→ **Information shown**
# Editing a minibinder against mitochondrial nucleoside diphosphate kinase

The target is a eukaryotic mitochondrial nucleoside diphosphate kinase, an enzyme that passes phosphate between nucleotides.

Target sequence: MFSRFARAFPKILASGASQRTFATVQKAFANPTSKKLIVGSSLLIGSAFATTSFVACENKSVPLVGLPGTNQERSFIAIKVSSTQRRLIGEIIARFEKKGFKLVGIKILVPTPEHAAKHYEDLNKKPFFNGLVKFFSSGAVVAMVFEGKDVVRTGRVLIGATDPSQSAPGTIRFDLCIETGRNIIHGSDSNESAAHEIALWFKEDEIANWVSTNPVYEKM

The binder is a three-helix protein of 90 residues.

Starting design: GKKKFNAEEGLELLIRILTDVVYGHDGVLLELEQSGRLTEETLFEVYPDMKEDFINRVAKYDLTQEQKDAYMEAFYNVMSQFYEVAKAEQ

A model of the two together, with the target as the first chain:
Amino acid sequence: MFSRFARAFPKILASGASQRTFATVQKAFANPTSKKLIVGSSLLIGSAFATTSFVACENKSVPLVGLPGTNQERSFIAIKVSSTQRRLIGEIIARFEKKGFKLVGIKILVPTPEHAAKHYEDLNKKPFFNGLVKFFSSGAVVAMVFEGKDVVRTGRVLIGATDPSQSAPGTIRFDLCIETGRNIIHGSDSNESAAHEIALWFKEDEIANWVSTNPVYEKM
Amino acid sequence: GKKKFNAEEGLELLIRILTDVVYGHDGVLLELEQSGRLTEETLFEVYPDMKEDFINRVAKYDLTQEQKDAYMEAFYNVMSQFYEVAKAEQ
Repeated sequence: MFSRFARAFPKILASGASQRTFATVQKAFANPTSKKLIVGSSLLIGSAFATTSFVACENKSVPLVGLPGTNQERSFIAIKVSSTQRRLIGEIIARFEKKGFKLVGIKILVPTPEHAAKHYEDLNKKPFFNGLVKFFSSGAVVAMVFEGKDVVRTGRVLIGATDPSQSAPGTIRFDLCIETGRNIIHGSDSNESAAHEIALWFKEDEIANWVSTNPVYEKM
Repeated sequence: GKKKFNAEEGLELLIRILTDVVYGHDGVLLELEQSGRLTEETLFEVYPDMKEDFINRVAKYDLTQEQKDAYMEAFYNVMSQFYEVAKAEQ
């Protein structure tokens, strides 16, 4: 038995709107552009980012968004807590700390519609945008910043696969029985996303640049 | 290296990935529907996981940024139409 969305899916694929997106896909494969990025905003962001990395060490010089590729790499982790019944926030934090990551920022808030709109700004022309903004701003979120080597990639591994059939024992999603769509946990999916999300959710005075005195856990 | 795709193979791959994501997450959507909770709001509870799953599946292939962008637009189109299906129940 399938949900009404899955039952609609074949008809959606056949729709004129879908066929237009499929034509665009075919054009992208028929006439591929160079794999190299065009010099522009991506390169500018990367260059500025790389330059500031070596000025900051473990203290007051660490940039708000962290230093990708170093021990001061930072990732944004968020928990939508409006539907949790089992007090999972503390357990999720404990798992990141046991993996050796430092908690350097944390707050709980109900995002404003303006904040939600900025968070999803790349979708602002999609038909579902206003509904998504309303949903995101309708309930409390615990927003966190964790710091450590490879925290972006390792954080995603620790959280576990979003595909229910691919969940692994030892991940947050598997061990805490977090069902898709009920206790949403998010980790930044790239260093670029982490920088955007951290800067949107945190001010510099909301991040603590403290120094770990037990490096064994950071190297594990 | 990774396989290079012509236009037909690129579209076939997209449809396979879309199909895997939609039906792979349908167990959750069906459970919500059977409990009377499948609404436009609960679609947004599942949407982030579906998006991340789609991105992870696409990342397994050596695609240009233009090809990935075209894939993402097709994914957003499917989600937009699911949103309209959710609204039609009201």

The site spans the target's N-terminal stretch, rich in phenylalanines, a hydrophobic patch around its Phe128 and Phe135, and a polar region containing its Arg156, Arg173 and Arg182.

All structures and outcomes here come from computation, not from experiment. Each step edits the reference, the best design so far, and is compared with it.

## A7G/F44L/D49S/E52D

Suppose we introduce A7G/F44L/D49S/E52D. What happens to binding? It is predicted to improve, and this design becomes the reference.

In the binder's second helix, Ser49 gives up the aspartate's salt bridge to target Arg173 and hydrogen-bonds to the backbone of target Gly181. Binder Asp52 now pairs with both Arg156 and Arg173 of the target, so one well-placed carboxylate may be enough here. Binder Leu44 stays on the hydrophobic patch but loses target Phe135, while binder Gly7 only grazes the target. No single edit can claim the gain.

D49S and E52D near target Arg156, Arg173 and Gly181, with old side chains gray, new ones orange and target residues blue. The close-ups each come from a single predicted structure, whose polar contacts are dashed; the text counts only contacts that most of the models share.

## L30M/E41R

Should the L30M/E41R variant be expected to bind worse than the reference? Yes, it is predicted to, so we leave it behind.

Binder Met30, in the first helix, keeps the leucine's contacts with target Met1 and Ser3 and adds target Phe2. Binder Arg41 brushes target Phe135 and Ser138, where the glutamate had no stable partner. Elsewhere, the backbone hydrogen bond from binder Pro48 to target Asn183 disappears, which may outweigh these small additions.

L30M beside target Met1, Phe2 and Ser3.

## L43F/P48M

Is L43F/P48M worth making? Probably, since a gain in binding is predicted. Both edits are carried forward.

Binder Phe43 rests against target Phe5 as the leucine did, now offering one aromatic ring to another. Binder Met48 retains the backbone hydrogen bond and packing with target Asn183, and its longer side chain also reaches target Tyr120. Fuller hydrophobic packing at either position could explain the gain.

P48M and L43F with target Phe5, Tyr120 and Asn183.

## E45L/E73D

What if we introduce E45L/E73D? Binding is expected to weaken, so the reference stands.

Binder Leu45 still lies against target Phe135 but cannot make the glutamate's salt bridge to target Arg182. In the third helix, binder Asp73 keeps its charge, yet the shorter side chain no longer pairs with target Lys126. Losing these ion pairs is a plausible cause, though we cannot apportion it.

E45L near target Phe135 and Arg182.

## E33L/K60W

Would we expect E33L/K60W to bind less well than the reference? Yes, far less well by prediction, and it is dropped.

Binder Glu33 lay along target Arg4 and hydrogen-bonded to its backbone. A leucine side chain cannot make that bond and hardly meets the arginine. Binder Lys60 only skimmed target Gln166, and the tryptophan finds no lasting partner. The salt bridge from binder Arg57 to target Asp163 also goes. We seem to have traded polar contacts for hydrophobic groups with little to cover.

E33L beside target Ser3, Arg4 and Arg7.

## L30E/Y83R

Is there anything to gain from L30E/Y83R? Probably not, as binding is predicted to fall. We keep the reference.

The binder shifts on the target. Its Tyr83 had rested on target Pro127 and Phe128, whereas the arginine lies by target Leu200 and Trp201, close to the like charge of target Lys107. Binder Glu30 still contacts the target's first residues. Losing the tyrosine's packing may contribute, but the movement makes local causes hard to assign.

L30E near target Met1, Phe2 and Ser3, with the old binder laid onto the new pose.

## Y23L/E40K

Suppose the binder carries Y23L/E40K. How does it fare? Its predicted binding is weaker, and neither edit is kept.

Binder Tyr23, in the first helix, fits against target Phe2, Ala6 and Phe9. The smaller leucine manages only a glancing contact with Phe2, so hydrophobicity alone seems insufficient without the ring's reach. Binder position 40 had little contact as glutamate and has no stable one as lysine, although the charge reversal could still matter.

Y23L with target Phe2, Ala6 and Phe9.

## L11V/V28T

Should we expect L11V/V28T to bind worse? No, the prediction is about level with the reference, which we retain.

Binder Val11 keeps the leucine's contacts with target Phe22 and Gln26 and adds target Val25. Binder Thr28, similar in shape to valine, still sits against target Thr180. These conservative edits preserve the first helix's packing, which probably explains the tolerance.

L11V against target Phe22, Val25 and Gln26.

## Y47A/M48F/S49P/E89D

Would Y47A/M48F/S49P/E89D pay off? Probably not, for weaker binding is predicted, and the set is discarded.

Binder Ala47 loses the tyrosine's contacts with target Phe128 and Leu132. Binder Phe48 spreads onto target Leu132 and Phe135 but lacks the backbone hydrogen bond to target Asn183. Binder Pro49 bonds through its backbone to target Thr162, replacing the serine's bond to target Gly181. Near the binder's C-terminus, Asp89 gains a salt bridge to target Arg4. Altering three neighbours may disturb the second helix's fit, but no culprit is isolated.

...

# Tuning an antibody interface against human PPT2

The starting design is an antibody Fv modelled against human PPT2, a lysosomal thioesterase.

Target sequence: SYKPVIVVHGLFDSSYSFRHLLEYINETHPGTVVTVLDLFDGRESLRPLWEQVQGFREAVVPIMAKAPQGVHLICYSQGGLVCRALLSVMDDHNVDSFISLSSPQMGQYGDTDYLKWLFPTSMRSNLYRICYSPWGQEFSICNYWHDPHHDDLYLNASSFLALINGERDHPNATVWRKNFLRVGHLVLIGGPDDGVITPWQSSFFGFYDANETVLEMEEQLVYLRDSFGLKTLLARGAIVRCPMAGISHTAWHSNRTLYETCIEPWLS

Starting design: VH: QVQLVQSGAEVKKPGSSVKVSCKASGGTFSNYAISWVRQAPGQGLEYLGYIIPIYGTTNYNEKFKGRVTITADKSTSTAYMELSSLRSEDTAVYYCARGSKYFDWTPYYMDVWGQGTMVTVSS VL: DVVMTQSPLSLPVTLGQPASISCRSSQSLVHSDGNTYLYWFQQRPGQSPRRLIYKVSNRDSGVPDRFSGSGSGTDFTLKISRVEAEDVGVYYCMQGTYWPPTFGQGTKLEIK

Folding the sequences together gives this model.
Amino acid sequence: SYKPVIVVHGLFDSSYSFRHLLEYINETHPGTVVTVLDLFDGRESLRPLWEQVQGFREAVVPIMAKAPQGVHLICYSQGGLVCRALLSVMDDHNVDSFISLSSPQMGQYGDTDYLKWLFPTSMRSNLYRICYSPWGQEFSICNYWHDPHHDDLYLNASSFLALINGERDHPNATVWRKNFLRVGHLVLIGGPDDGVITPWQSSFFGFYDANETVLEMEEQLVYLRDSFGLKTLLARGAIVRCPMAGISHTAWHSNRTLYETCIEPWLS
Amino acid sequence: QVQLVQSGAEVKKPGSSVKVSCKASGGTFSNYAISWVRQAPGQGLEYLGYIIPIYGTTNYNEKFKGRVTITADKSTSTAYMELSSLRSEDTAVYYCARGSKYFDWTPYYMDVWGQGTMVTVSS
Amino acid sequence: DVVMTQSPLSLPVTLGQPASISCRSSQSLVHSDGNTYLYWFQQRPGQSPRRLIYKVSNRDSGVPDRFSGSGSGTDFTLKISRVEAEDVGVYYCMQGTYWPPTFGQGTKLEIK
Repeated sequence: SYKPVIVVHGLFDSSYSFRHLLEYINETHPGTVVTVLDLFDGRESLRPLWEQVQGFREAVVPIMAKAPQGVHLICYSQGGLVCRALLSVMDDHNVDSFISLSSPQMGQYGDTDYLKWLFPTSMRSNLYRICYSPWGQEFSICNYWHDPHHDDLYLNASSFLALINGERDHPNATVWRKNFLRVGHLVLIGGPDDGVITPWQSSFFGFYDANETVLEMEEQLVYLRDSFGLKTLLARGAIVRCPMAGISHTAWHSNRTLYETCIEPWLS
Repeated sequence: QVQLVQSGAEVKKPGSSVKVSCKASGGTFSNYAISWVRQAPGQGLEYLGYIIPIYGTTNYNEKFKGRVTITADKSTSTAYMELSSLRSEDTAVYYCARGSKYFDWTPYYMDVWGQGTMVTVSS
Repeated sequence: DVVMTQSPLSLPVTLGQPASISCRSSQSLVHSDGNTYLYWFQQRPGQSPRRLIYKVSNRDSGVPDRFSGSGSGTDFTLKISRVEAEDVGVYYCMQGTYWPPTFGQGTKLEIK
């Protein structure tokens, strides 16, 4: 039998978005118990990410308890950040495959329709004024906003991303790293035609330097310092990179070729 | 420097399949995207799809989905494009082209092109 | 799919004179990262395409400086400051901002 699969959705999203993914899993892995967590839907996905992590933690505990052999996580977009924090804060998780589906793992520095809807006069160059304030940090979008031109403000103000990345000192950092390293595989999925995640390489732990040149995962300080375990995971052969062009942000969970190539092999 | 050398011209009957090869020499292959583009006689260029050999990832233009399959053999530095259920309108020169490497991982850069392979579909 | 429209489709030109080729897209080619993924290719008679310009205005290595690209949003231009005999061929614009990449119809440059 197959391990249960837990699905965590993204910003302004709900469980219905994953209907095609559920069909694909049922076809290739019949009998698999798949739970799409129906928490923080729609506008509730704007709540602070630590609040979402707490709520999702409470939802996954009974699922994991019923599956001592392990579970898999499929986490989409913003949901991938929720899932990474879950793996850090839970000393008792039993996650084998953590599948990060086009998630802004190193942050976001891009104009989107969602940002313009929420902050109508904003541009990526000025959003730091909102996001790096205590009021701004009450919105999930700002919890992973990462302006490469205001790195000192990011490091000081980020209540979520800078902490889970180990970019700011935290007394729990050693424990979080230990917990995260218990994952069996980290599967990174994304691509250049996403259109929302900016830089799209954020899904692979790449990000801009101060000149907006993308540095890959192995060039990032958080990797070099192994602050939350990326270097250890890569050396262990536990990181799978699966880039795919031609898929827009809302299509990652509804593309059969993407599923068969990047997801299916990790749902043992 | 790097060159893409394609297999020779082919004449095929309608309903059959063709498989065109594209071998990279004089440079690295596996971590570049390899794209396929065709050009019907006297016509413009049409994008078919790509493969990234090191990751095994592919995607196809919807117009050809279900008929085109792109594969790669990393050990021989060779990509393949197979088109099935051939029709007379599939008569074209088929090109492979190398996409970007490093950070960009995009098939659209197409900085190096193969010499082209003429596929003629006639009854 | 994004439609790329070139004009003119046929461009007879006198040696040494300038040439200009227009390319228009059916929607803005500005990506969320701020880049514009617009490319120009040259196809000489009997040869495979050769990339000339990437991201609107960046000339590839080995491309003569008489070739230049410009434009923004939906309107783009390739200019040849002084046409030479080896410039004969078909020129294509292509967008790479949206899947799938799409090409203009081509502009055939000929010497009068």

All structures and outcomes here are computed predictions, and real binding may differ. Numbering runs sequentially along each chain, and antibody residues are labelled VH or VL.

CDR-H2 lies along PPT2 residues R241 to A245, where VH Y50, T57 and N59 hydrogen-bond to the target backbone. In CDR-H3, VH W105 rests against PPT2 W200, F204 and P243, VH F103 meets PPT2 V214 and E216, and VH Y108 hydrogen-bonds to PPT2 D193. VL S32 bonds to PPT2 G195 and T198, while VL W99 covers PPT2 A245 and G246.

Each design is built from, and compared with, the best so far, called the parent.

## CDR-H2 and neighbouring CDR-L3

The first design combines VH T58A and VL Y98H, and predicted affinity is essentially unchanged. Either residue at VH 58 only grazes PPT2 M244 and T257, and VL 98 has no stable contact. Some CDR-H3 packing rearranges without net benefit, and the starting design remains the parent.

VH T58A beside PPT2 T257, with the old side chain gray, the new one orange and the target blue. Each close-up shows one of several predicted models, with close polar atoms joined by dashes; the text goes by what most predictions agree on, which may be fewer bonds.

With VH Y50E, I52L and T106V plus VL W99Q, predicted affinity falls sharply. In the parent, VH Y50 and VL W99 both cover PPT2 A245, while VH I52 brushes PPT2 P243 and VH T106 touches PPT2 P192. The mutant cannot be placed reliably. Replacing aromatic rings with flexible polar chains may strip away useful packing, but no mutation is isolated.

==

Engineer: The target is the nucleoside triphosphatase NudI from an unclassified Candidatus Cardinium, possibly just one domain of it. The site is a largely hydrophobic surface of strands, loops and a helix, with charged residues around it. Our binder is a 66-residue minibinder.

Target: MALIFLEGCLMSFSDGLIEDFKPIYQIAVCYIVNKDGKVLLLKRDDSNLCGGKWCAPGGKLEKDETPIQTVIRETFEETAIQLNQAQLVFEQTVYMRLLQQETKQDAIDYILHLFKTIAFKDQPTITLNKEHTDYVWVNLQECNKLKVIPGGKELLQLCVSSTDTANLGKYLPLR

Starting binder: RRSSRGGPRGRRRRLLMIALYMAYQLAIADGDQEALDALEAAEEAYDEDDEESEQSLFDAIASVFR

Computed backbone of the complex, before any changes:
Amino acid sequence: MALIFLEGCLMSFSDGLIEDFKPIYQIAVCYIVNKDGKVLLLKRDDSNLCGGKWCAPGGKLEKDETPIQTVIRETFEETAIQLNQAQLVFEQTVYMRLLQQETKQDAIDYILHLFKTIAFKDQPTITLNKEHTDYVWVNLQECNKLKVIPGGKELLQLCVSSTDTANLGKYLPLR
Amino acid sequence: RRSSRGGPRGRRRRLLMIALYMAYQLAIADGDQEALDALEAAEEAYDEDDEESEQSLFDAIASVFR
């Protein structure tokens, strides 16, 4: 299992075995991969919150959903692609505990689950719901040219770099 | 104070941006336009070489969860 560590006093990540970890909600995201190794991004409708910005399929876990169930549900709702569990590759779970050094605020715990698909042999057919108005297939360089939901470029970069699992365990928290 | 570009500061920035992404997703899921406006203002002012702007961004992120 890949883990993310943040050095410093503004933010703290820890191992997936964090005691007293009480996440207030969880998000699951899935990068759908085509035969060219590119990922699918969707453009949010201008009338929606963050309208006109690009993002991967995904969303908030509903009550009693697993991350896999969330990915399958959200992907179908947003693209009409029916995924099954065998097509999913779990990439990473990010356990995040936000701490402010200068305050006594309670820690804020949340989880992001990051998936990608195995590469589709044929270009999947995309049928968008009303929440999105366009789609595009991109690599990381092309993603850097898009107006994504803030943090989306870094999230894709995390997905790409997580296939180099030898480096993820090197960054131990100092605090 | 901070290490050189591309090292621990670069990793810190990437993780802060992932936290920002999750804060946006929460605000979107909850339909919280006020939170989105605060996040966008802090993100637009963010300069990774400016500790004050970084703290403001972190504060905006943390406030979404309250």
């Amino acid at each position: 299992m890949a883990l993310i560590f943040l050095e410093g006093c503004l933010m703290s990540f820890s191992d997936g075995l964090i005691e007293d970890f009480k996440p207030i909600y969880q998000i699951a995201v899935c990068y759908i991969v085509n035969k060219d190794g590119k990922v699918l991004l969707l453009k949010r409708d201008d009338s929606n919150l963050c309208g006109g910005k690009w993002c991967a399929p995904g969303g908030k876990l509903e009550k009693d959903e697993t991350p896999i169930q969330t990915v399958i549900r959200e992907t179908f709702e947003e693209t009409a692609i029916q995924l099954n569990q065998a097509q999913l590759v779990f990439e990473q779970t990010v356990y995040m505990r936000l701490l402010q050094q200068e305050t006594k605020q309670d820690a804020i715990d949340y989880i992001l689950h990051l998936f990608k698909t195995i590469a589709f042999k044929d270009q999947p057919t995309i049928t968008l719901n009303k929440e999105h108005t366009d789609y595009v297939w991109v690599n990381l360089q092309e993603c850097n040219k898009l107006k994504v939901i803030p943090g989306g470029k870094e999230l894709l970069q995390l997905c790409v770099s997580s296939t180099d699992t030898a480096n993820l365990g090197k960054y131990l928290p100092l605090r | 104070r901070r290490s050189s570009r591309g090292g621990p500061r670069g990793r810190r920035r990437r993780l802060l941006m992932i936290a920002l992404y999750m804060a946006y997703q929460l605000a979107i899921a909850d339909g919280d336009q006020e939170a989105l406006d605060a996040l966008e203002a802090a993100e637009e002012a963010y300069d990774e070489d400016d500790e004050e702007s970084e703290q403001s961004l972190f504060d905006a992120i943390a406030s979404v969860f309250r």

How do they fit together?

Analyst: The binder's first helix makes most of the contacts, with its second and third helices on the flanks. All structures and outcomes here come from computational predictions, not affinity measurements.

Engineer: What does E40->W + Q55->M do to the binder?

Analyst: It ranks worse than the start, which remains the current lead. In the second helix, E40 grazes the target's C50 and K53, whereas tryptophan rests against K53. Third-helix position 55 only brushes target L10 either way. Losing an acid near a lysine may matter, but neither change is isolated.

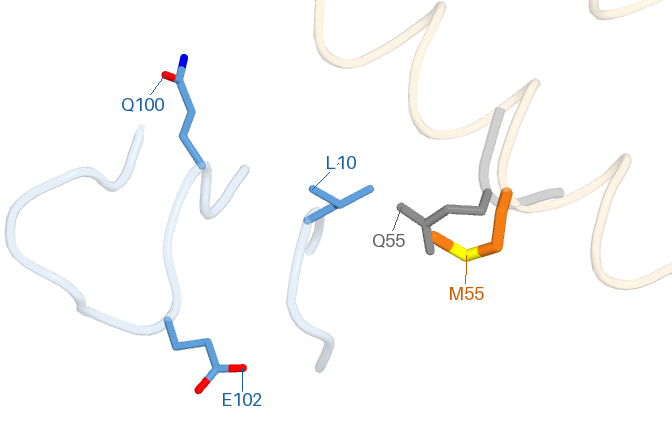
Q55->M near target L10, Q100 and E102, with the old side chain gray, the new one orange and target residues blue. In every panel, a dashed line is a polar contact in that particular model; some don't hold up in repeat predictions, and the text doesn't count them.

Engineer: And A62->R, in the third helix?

→ **Work instruction**
As listed above, the lines from the line with "# Editing a" to the line with "The target is a" are to be echoed exactly, with both ends included and nothing added.

→ **Written answer**
# Editing a minibinder against mitochondrial nucleoside diphosphate kinase

The target is a eukaryotic mitochondrial nucleoside diphosphate kinase, an enzyme that passes phosphate between nucleotides.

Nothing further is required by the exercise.